__Problem statement__.
The required output is the exact run of lines below that opens at the line with "Numbering is sequential" and closes at the line with "Is heavy-chain R102E, in".

Saved entries:
--- START ---

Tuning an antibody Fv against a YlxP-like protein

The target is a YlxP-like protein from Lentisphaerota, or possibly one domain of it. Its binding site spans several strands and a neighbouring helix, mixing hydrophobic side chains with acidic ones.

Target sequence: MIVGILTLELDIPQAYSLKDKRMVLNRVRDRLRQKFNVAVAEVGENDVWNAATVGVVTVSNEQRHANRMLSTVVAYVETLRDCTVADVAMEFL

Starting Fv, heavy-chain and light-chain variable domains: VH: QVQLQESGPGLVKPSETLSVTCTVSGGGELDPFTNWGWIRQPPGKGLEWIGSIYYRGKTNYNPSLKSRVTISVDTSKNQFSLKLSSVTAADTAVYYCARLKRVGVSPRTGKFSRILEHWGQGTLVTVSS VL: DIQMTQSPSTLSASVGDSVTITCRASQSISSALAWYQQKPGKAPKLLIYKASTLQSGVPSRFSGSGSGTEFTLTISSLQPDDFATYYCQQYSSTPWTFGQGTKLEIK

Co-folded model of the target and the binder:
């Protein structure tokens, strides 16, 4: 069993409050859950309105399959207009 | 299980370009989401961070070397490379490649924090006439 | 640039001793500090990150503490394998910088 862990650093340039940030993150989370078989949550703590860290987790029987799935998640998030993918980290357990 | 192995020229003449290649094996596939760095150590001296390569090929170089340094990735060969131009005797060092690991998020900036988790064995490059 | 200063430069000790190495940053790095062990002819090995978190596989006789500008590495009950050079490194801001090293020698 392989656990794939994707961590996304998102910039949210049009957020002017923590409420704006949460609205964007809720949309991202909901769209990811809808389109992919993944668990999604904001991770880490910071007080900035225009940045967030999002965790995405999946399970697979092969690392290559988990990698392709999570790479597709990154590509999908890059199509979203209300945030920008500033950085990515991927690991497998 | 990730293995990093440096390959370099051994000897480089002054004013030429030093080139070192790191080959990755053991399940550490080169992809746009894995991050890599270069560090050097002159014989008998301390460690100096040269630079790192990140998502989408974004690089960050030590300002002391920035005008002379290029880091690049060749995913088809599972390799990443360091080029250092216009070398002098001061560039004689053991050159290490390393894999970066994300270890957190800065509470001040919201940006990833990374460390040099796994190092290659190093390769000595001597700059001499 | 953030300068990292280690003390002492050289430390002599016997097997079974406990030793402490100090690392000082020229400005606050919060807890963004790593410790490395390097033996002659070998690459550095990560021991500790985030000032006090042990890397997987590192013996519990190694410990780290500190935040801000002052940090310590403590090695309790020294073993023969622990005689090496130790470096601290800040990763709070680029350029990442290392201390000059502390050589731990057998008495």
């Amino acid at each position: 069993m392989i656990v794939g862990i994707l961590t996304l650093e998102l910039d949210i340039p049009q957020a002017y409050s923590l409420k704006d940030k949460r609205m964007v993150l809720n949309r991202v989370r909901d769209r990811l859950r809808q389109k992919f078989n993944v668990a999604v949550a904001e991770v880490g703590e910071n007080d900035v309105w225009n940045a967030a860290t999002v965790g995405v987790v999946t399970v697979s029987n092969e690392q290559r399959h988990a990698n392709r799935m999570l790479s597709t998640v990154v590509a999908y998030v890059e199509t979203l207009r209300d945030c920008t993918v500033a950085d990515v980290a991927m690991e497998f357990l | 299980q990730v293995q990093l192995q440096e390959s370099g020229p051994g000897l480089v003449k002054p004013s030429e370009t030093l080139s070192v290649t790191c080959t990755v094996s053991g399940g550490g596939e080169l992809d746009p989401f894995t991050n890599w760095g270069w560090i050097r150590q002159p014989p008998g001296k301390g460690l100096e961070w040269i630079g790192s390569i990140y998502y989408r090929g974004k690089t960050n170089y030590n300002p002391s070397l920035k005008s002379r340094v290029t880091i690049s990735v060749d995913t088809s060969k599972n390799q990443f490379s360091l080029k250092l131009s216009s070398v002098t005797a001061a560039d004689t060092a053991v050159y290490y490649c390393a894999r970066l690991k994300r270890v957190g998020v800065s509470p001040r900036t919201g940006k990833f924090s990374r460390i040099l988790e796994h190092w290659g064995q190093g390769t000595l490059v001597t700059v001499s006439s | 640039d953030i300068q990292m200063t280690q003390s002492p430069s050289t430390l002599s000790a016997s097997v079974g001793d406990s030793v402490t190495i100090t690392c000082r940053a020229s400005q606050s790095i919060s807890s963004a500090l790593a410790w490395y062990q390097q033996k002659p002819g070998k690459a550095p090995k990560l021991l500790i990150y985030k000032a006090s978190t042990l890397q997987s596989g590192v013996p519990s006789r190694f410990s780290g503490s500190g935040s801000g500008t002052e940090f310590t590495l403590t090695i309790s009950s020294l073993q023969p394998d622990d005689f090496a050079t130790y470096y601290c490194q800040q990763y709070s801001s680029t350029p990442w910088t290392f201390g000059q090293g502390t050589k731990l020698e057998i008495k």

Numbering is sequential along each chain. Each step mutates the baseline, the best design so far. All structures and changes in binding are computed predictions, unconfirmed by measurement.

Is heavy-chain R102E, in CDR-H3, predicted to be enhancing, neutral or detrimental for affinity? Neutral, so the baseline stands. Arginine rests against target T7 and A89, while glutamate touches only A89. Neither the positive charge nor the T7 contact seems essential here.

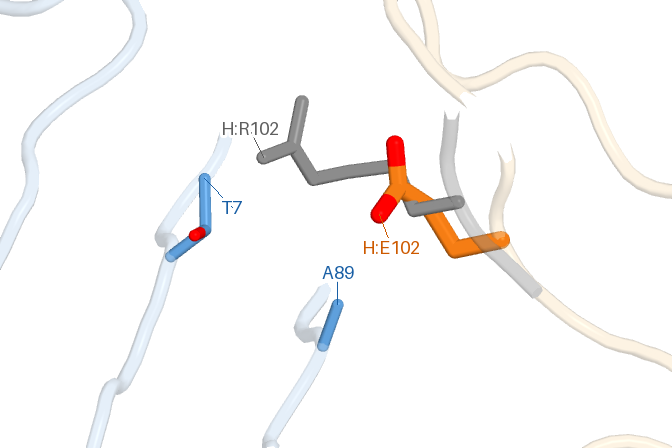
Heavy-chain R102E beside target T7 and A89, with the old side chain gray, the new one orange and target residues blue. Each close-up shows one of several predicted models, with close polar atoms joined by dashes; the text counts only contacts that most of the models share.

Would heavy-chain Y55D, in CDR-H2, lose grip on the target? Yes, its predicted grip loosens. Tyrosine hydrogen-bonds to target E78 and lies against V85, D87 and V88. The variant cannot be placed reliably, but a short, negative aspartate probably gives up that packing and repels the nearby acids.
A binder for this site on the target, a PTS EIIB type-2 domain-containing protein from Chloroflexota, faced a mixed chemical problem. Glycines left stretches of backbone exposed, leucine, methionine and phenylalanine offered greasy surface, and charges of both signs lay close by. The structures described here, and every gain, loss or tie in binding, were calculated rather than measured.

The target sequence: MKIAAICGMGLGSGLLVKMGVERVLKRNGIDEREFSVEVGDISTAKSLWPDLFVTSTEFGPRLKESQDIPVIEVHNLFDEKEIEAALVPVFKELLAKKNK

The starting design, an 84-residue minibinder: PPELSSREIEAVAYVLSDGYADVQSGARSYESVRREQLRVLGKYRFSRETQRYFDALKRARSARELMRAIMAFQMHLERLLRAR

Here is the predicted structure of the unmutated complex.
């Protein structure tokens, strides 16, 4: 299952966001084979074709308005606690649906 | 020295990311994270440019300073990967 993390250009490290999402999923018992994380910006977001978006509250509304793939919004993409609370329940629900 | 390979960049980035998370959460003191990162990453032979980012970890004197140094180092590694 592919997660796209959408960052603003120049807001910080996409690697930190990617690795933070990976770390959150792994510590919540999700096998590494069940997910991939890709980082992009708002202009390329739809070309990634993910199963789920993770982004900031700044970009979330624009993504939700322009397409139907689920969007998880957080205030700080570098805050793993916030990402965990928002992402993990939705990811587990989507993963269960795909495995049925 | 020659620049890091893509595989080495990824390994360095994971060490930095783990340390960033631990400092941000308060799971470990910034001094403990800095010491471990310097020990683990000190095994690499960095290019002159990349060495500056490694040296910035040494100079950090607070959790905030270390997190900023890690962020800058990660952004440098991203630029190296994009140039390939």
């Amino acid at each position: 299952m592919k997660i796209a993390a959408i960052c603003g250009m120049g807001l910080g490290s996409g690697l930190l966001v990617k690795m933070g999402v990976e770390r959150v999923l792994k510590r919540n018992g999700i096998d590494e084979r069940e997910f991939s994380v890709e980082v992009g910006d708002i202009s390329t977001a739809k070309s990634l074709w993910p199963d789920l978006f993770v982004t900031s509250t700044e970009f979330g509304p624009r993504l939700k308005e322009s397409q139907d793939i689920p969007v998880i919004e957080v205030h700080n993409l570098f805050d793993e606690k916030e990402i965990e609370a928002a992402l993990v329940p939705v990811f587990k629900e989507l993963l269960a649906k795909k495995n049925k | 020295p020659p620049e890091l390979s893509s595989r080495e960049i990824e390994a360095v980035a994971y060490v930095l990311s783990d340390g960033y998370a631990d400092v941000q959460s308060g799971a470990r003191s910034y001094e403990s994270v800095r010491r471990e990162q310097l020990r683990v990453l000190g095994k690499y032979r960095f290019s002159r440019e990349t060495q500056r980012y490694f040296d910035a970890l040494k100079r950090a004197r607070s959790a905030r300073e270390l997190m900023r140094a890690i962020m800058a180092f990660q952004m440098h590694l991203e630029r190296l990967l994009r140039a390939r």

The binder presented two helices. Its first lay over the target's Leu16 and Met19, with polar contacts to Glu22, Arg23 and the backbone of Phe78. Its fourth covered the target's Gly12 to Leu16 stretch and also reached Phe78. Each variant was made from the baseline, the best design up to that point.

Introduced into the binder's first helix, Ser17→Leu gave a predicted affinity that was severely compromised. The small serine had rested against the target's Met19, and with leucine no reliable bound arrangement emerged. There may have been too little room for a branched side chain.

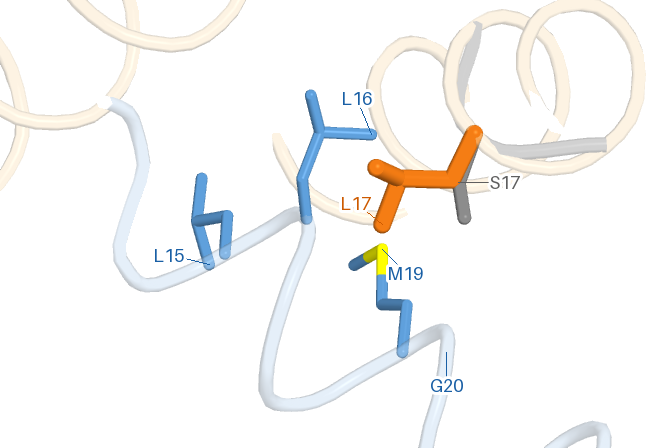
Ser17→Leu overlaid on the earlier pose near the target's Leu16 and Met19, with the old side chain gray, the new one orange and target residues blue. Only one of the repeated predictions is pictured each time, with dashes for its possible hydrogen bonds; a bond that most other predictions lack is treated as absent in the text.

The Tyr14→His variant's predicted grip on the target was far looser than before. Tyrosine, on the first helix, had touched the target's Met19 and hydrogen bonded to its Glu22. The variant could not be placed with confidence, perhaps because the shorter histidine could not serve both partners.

--- END ---

__Worked solution__.
Numbering is sequential along each chain. Each step mutates the baseline, the best design so far. All structures and changes in binding are computed predictions, unconfirmed by measurement.

Is heavy-chain R102E, in CDR-H3, predicted to be enhancing, neutral or detrimental for affinity? Neutral, so the baseline stands. Arginine rests against target T7 and A89, while glutamate touches only A89. Neither the positive charge nor the T7 contact seems essential here.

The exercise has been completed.